No dia do concurso, subiu ao palco, um pouco nervoso, mas com a cabeça erguida e um ar profissional. A plateia, composta por alunos, pais e professores, estava em silêncio. Ele respirou fundo e começou a recitar um de seus poemas mais recentes, sobre a importância de ser ele mesmo.
"No meio da multidão,
Em busca de aprovação,
Não te percas, ó alma,
Em caminhos alheios,
Pois a verdadeira beleza,
Está em ter a certeza,
De que cada verso, é uma flor
Uma rosa ou outro símbolo de amor!"
A princípio, houve um silêncio constrangedor. Mas, aos poucos, as pessoas começaram a rir. Não era um riso de escárnio, mas um riso de admiração e carinho. Foram-se deixado levar pela paixão e pela sinceridade do poeta e declamador.
Ao final do poema, a plateia explodiu em aplausos. surpreendido e emocionado, não conseguiu conter as lágrimas. Ele não tinha ganho o concurso, mas tinha conquistado algo muito mais valioso: o respeito e o carinho de seus colegas e professores.
A partir daquele dia, continuou a ser o poeta da escola, mas agora, com um toque de reconhecimento. Os seus colegas até começaram a pedir para ele escrever poemas sobre seus próprios dramas adolescentes, desde a paixão não correspondida até à dificuldade de tirar notas boas em química.

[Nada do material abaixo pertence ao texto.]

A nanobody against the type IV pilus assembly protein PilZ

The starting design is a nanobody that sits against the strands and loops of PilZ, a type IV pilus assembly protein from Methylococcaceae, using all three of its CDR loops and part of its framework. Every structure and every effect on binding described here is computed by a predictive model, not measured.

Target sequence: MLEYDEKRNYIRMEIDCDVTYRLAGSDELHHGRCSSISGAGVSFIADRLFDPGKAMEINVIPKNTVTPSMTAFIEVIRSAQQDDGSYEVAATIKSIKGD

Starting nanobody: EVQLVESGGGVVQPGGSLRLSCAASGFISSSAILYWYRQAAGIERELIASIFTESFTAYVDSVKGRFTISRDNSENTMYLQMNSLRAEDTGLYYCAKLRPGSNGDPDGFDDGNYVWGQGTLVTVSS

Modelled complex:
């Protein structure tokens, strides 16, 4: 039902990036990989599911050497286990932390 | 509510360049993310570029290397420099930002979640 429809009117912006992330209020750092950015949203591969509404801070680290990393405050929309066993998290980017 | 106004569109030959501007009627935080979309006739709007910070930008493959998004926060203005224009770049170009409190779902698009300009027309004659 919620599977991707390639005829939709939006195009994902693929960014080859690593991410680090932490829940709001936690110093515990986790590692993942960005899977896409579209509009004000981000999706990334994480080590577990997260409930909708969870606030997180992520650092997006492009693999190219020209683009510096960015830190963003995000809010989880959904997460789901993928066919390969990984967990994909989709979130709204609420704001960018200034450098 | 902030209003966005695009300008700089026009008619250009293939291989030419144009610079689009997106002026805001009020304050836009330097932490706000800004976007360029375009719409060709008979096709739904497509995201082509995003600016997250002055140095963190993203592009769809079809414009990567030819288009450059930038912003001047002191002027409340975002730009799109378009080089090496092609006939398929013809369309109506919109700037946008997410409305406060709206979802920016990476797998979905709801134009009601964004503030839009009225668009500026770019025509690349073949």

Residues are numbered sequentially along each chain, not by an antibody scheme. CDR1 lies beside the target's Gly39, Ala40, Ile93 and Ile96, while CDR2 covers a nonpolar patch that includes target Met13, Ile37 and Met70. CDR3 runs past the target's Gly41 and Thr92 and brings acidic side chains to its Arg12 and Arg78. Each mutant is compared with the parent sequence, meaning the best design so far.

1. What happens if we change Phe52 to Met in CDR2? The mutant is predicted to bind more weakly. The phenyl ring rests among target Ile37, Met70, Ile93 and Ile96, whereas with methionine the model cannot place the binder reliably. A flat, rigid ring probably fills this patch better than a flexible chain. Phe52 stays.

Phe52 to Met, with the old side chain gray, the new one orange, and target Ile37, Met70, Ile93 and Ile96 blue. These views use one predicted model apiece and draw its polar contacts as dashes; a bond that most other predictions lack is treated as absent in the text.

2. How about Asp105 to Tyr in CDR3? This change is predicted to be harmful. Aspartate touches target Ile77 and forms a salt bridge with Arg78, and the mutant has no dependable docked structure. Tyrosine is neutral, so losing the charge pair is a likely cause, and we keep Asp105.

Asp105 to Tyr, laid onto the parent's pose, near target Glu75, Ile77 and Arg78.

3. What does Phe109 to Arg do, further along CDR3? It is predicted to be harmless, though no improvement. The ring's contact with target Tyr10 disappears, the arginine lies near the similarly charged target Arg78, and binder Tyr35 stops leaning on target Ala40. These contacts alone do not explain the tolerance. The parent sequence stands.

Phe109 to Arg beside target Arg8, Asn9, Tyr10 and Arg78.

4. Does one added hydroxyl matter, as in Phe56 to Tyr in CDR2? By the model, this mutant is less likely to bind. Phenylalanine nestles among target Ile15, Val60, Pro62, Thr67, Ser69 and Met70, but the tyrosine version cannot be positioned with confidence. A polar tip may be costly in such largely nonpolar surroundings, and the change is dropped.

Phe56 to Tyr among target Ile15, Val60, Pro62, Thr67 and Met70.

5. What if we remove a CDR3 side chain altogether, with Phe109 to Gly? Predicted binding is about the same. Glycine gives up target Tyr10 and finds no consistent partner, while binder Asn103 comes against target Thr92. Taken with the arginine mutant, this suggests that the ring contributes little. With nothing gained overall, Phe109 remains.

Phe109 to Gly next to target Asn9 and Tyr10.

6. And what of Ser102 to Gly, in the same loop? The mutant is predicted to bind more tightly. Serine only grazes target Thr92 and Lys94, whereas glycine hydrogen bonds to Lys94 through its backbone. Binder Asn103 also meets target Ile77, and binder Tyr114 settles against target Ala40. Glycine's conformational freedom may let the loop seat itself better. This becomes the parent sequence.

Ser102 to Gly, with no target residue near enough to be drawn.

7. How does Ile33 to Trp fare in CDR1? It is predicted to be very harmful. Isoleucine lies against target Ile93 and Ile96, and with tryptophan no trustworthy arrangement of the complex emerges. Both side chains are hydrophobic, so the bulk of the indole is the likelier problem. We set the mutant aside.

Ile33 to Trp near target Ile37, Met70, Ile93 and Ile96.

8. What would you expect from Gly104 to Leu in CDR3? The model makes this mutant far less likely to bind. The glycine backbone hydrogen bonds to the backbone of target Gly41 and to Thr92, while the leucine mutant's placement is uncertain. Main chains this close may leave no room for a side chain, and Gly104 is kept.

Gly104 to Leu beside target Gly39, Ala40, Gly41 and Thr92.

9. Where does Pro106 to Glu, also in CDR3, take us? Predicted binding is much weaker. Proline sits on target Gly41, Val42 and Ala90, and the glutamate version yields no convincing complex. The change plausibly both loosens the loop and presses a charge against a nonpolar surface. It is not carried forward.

E, o adolescente armado em poeta, muito parecido comigo, continuou a espalhar a beleza das palavras por onde quer que fosse, mostrando a todos que a poesia pode estar em tudo, até mesmo em um sanduíche de atum.
27 de novembro de 2025
O Grande banho da Marginal
Era um daqueles dias quentes em Moçâmedes, em que até as lagartixas, osgas e carochas procuram uma sombra. Eu, todo animado, decidi que nada melhor do que um mergulho na Marginal para refrescar a cabeça. Calcei as minhas chinelas, que mais tarde soube chamarem-se as havaianas mas naqueles tempos eram simplesmente chinelos de plástico, já meio gastas para não queimar os pés no asfalto quente que até parece derrete.
- Só queria cumprimentar o mar - disse, tentando manter a dignidade enquanto um grupo de miúdos ria ali perto.

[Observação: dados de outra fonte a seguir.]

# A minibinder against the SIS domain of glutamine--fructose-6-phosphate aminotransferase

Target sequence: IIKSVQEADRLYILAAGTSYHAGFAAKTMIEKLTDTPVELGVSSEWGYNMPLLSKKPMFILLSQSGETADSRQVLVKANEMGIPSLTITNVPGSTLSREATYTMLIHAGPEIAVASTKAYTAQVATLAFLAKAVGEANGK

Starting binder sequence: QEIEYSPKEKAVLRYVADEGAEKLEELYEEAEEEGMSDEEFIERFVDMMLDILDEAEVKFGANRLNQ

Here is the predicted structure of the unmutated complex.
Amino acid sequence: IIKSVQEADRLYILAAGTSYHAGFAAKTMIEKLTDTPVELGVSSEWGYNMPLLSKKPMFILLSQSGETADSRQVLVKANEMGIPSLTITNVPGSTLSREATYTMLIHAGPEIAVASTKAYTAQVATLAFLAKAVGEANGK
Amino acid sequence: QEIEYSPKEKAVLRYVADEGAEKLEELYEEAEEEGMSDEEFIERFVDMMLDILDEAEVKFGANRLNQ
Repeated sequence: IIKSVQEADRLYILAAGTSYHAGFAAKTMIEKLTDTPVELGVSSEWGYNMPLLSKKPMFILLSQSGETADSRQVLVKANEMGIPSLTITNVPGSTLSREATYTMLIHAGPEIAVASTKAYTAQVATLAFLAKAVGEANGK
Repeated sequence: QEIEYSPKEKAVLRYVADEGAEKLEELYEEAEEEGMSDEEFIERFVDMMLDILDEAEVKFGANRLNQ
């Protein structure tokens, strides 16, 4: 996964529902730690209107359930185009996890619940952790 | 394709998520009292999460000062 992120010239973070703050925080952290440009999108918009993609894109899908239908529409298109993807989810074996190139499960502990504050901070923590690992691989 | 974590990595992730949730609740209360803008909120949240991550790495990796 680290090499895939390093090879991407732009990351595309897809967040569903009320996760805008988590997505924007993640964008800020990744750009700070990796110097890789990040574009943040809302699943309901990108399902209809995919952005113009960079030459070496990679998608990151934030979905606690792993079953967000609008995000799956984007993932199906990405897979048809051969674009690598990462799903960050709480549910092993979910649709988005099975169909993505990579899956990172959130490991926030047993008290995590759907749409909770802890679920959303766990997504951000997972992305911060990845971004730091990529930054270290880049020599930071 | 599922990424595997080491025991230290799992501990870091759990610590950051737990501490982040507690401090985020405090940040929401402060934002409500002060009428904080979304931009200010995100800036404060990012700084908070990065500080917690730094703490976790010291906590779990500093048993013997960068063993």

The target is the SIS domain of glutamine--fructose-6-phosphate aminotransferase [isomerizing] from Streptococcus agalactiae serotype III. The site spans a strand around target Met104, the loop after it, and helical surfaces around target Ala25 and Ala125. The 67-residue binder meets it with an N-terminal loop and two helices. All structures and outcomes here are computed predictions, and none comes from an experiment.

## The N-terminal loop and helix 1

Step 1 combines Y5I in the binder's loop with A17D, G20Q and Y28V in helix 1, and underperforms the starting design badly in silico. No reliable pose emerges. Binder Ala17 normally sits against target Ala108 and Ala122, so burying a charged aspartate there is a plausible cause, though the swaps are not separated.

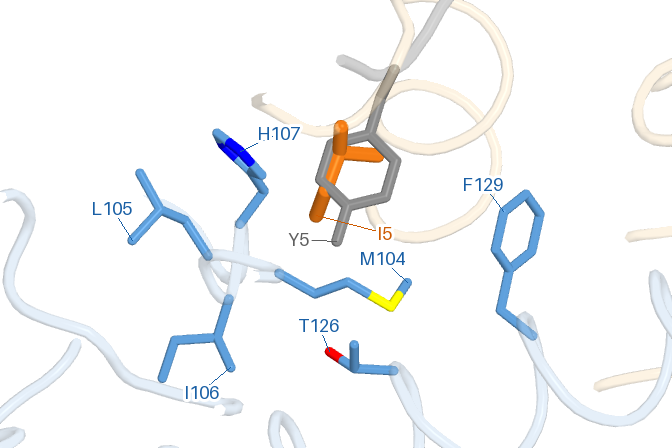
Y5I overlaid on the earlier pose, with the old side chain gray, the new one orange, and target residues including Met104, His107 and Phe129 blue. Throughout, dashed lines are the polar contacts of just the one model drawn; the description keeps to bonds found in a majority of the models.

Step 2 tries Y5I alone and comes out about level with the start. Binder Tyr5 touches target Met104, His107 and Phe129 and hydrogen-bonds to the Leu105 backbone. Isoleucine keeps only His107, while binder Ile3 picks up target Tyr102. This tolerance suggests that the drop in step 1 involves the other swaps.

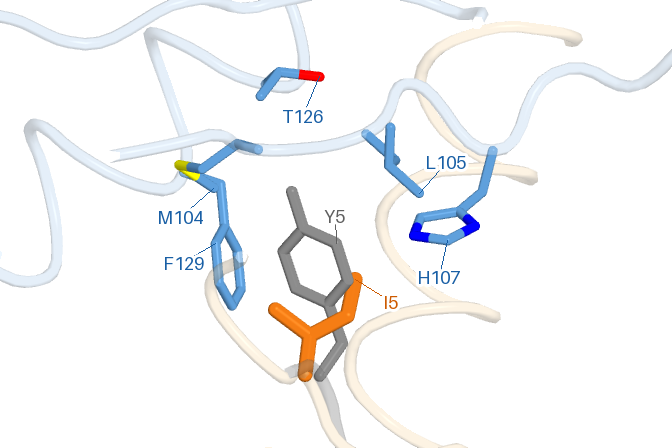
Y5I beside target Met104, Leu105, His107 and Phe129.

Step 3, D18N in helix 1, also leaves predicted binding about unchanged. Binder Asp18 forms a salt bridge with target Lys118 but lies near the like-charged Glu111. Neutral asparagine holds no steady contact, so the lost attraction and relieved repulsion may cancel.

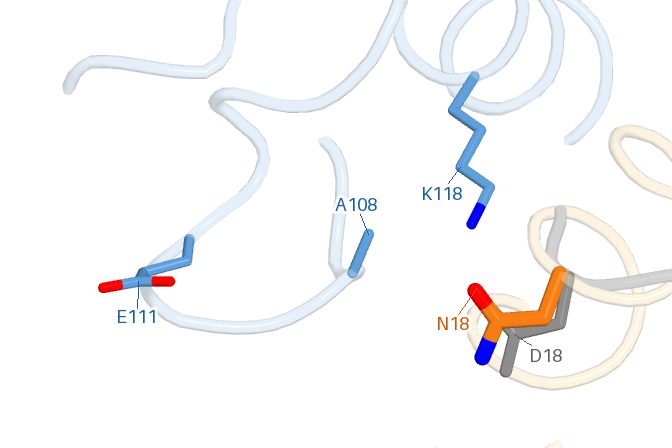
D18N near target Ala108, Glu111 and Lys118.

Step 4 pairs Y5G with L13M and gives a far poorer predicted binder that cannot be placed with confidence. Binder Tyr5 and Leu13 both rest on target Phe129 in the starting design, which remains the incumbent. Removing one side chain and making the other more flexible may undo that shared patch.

Não satisfeito, tentei de novo. Entrei devagarinho, calculando a maré, não escorregando nas pedras e afundei o meu corpo para fora da zona pedregosa. Respirei fundo mas assim num de repente fui atirado por outra onda desprogramada contra as pedras, hexágonos e assim ligeiramente esfolado olhei surpreendido com o boiar das minha chinelas que mais tarde eu ia saber eram havaianas irem mar fora. Elas se aguentaram no mar e eu atirado para as pedras. Elas não queriam ia à agua. Mundo contrariado.

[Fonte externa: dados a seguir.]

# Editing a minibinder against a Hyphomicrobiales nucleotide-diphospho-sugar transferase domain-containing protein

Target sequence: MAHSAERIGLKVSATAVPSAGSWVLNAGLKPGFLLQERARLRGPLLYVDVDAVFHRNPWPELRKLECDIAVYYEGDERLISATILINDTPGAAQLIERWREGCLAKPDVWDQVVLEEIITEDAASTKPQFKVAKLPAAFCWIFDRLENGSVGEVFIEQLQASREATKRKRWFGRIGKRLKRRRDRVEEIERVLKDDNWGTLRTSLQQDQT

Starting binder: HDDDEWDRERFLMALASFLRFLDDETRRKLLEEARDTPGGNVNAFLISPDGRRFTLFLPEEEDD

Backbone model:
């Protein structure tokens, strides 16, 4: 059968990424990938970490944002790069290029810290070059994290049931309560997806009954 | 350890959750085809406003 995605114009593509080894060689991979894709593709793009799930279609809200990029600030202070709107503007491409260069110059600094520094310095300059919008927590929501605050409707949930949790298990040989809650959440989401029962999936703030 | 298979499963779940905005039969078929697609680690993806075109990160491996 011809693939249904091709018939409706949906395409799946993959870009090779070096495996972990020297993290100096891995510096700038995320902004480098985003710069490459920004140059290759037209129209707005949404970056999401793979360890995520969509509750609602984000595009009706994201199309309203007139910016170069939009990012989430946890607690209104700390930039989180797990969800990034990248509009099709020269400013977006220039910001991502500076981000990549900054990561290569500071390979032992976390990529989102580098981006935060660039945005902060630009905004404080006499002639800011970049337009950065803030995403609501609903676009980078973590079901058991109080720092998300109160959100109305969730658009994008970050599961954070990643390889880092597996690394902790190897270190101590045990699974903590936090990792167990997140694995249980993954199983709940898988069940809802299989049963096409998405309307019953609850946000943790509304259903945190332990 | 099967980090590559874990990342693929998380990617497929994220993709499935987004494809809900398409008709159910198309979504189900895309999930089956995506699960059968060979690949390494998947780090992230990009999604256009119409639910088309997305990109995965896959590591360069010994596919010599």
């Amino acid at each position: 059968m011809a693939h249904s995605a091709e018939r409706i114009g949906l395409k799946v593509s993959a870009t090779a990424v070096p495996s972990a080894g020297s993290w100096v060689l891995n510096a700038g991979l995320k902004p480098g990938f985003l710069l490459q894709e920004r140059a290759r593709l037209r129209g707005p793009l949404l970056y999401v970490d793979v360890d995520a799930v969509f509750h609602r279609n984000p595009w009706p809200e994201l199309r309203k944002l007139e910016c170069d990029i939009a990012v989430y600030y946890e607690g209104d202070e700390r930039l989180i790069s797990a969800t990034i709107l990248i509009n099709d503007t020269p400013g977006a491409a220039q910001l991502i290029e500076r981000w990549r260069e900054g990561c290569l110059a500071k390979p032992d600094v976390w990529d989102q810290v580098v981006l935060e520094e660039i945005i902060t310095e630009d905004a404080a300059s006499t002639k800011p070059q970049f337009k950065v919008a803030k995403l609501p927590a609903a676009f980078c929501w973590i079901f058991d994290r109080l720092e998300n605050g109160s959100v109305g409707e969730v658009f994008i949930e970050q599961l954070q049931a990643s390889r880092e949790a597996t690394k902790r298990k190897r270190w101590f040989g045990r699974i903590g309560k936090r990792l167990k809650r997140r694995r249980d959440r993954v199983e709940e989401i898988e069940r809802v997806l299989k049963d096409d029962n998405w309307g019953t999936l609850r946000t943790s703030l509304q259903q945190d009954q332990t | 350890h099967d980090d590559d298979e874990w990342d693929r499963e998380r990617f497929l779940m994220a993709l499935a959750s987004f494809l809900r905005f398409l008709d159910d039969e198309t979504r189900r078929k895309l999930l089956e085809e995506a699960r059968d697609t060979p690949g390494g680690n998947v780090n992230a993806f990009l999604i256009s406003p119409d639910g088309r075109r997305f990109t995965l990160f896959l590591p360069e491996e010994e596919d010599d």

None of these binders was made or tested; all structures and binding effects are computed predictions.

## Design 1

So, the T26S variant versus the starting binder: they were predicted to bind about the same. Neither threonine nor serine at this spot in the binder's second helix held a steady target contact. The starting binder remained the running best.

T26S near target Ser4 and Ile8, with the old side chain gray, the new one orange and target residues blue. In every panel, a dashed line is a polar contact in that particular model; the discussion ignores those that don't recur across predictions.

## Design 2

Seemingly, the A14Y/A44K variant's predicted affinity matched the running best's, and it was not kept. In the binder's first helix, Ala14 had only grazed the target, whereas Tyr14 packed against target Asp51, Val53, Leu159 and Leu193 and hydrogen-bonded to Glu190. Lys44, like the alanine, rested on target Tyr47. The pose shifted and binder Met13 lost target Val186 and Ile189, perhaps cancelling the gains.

Enquanto os miúdos, que se tinham aproximado, gritavam:
— Tio! As tuas sandálias são mais rápidas que a tua natação!
Ri com vontade de chorar e com a camisa, que sobrara porém enxarcada, caminhei para casa num andar tipo saltinhos para demorar menos tempo cada pé no chão.
Mas a verdade é que, apesar das quedas, das ondas teimosas e das sandálias fujonas… sai dali com um sorriso, andar novo e com a lição que mergulhar na marginal não era boa ideia, antes na praia que era ali tão perto. Porque banho na Marginal de Moçâmedes é assim mesmo: se não cair, não valeu!